Gate News message, April 29 — US pharmaceutical company Eli Lilly announced on April 28 it signed a deal worth up to $2.25 billion with AI biotech startup Profluent to develop DNA-editing medicines. Lilly will receive exclusive rights to any medicines resulting from the partnership.
The companies did not disclose the upfront payment or specific disease targets. The collaboration centers on AI-designed proteins called recombinases, which can insert large DNA segments (kilobase-scale) at precise locations in a cell’s genome, potentially advancing beyond existing tools such as CRISPR/Cas9.
The agreement aligns with Lilly’s broader investment in AI-driven drug discovery, where no AI-designed medicine has yet received US regulatory approval, though numerous candidates are in clinical trials. In January, Lilly signed a separate $1.12 billion collaboration with Seamless Therapeutics to develop recombinase-based treatments for hearing loss.
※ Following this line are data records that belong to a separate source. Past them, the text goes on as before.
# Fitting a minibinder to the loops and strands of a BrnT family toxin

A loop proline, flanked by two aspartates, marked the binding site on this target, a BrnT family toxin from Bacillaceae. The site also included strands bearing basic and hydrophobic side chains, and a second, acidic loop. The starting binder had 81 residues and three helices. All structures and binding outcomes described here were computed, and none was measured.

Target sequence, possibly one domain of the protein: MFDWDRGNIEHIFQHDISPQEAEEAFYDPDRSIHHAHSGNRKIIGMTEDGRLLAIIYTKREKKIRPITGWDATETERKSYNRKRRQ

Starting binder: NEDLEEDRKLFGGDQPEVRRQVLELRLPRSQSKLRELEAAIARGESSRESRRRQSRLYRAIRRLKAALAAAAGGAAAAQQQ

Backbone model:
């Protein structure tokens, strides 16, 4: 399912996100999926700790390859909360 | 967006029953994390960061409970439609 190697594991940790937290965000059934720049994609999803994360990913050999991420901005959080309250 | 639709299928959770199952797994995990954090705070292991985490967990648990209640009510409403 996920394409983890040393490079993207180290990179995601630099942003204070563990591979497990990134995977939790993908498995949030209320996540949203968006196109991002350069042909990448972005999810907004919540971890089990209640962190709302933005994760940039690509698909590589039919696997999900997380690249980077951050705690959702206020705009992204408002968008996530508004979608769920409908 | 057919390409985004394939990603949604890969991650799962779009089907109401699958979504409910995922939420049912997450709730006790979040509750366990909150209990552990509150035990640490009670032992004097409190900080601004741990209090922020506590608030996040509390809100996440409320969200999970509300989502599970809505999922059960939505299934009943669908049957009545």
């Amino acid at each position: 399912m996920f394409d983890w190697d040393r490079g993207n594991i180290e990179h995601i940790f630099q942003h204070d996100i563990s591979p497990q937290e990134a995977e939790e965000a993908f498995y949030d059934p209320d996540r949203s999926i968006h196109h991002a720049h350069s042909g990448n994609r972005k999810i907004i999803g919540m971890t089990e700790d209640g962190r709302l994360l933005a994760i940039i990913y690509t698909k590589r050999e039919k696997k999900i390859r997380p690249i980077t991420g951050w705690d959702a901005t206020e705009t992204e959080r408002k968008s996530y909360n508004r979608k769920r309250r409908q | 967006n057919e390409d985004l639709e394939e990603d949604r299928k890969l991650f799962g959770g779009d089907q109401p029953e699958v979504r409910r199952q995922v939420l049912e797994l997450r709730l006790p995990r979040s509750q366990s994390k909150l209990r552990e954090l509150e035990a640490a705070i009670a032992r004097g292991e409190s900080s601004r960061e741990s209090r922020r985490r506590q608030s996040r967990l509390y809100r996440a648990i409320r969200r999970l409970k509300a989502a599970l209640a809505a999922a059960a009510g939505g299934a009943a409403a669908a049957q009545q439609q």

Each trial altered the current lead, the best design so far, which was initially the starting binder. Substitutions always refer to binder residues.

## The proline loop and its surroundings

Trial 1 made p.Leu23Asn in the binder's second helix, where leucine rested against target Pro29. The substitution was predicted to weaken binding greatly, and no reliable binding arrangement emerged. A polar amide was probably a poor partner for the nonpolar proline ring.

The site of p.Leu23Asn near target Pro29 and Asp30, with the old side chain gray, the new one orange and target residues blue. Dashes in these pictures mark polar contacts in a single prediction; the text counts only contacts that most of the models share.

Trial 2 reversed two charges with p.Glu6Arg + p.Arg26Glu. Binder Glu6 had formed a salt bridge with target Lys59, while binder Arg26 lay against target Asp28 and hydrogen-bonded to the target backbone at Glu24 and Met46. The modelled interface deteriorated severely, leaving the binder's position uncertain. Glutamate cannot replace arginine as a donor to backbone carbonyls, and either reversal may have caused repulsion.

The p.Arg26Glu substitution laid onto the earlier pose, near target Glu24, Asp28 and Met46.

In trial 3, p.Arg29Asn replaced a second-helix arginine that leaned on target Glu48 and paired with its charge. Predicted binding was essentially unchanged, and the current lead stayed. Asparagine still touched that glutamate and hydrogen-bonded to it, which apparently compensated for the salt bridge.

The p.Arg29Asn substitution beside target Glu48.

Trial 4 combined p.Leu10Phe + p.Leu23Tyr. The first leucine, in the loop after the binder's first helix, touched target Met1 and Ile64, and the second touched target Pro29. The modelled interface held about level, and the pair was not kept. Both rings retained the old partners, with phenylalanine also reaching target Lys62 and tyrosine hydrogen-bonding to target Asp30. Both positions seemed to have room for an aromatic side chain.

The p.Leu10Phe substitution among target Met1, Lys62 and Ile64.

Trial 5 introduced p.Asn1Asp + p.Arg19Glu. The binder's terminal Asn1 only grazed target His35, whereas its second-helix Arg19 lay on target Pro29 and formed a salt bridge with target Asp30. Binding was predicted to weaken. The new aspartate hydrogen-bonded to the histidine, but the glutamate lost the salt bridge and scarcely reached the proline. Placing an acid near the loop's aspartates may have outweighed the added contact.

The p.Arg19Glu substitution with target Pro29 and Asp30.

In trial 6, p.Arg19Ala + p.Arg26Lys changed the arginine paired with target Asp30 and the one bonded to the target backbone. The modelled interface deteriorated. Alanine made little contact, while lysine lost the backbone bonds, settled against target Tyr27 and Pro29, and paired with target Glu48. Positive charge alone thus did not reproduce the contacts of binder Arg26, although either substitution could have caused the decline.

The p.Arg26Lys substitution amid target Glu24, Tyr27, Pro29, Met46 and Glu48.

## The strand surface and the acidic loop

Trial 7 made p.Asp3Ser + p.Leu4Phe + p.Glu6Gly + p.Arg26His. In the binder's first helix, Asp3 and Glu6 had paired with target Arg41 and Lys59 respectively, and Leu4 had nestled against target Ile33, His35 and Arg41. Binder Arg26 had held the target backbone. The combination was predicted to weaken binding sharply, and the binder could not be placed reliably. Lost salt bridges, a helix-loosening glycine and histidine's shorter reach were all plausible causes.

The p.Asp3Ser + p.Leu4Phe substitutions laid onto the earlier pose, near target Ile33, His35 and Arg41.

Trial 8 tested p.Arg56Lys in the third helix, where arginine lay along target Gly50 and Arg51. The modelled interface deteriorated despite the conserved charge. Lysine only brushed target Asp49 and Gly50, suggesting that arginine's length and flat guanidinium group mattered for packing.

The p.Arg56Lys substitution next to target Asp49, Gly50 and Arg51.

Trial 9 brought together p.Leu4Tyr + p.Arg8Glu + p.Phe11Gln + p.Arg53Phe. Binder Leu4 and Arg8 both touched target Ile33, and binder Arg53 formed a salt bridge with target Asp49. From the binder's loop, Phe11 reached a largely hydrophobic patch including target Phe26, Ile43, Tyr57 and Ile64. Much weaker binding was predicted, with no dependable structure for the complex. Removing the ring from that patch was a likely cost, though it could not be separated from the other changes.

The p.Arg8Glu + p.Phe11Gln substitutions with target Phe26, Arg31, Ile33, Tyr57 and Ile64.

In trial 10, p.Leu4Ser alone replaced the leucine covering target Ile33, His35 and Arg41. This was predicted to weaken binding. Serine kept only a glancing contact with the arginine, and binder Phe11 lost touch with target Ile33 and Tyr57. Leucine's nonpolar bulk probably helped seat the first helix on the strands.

Profluent is also expanding access to its technology through open-source channels. The startup released OpenCRISPR-1, described as the world’s first open-source, AI-generated gene editor available for licensed research and commercial use. In human cell tests, OpenCRISPR-1 achieved editing efficiency comparable to SpCas9, a widely used CRISPR enzyme, while reducing unintended edits elsewhere in the genome by 95%.